SOURCE MATERIAL:
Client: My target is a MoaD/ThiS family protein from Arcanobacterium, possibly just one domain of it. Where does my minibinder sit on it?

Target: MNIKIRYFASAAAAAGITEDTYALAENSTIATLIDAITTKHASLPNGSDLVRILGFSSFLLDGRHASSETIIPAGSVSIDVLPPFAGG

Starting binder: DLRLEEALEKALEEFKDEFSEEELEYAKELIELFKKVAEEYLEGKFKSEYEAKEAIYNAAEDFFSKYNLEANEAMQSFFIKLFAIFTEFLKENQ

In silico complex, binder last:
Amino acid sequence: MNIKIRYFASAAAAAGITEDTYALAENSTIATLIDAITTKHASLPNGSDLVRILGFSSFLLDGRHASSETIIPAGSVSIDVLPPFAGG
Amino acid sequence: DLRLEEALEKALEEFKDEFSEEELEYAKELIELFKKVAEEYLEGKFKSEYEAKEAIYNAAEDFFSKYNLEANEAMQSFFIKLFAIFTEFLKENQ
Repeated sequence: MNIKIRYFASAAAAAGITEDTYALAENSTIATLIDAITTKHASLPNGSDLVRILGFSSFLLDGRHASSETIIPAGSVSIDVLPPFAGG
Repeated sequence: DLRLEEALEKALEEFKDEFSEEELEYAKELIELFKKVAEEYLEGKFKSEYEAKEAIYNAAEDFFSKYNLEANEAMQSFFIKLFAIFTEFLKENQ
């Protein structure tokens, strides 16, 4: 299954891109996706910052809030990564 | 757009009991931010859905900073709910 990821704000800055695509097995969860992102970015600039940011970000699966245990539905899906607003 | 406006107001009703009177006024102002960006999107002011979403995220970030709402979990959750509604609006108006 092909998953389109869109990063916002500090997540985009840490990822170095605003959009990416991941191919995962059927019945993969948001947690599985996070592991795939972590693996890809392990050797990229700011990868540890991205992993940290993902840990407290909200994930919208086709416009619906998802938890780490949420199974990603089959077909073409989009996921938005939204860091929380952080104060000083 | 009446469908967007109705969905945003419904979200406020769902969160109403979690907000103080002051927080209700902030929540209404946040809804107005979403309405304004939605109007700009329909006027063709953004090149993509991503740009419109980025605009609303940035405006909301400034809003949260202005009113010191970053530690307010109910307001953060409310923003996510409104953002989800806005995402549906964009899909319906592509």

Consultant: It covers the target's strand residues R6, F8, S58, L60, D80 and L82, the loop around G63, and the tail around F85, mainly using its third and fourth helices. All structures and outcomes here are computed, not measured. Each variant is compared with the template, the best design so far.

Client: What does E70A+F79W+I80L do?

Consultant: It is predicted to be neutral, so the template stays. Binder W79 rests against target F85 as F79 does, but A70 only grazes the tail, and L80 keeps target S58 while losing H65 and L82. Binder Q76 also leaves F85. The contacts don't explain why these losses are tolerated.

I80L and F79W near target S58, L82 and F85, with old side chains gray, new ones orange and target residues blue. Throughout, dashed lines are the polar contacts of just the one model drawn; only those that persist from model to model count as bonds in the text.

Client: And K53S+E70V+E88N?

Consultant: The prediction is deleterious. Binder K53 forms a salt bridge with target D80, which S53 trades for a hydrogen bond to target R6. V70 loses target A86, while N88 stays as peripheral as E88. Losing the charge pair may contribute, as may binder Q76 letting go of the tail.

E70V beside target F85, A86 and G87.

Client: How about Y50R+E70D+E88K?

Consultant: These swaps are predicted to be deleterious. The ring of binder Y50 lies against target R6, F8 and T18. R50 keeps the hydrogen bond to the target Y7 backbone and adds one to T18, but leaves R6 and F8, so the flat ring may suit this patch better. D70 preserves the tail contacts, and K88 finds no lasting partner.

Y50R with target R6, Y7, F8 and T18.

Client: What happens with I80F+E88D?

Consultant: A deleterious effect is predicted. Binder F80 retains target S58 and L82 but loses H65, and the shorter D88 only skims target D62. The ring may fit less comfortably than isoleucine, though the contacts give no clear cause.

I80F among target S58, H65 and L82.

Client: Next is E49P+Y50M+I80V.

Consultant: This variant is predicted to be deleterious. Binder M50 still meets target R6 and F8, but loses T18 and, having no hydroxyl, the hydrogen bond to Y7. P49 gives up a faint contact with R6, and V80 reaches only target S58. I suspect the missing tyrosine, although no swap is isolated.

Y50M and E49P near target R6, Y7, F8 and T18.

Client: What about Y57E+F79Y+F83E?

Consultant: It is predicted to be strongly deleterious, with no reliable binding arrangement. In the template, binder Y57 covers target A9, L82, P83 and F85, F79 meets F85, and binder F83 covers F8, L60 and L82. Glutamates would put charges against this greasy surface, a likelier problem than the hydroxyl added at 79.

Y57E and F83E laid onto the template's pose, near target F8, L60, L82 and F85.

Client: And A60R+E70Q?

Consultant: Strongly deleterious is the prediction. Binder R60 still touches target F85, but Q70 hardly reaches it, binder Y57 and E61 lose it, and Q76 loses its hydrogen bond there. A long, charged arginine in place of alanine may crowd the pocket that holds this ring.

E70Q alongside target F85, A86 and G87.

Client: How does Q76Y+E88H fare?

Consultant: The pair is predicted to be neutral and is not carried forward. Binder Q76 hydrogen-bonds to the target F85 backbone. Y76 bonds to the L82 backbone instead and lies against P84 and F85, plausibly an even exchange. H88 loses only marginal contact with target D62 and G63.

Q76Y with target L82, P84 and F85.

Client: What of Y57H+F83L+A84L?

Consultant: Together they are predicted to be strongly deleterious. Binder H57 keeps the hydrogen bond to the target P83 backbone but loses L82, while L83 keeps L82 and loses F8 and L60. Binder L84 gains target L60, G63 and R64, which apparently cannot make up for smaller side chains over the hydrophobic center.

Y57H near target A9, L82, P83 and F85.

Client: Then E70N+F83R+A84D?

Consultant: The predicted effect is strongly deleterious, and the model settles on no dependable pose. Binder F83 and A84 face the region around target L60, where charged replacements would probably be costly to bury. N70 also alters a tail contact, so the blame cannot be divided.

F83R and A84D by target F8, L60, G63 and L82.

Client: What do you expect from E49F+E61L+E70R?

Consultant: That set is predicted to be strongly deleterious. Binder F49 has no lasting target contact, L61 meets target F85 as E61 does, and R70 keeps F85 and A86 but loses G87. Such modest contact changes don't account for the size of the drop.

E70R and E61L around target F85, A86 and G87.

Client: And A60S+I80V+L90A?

TASK INSTRUCTIONS: Whenever the word "backbone" shows up in a line, that line counts. Say how many lines of the data count, giving the number alone.

COMPLETED EXERCISE: 3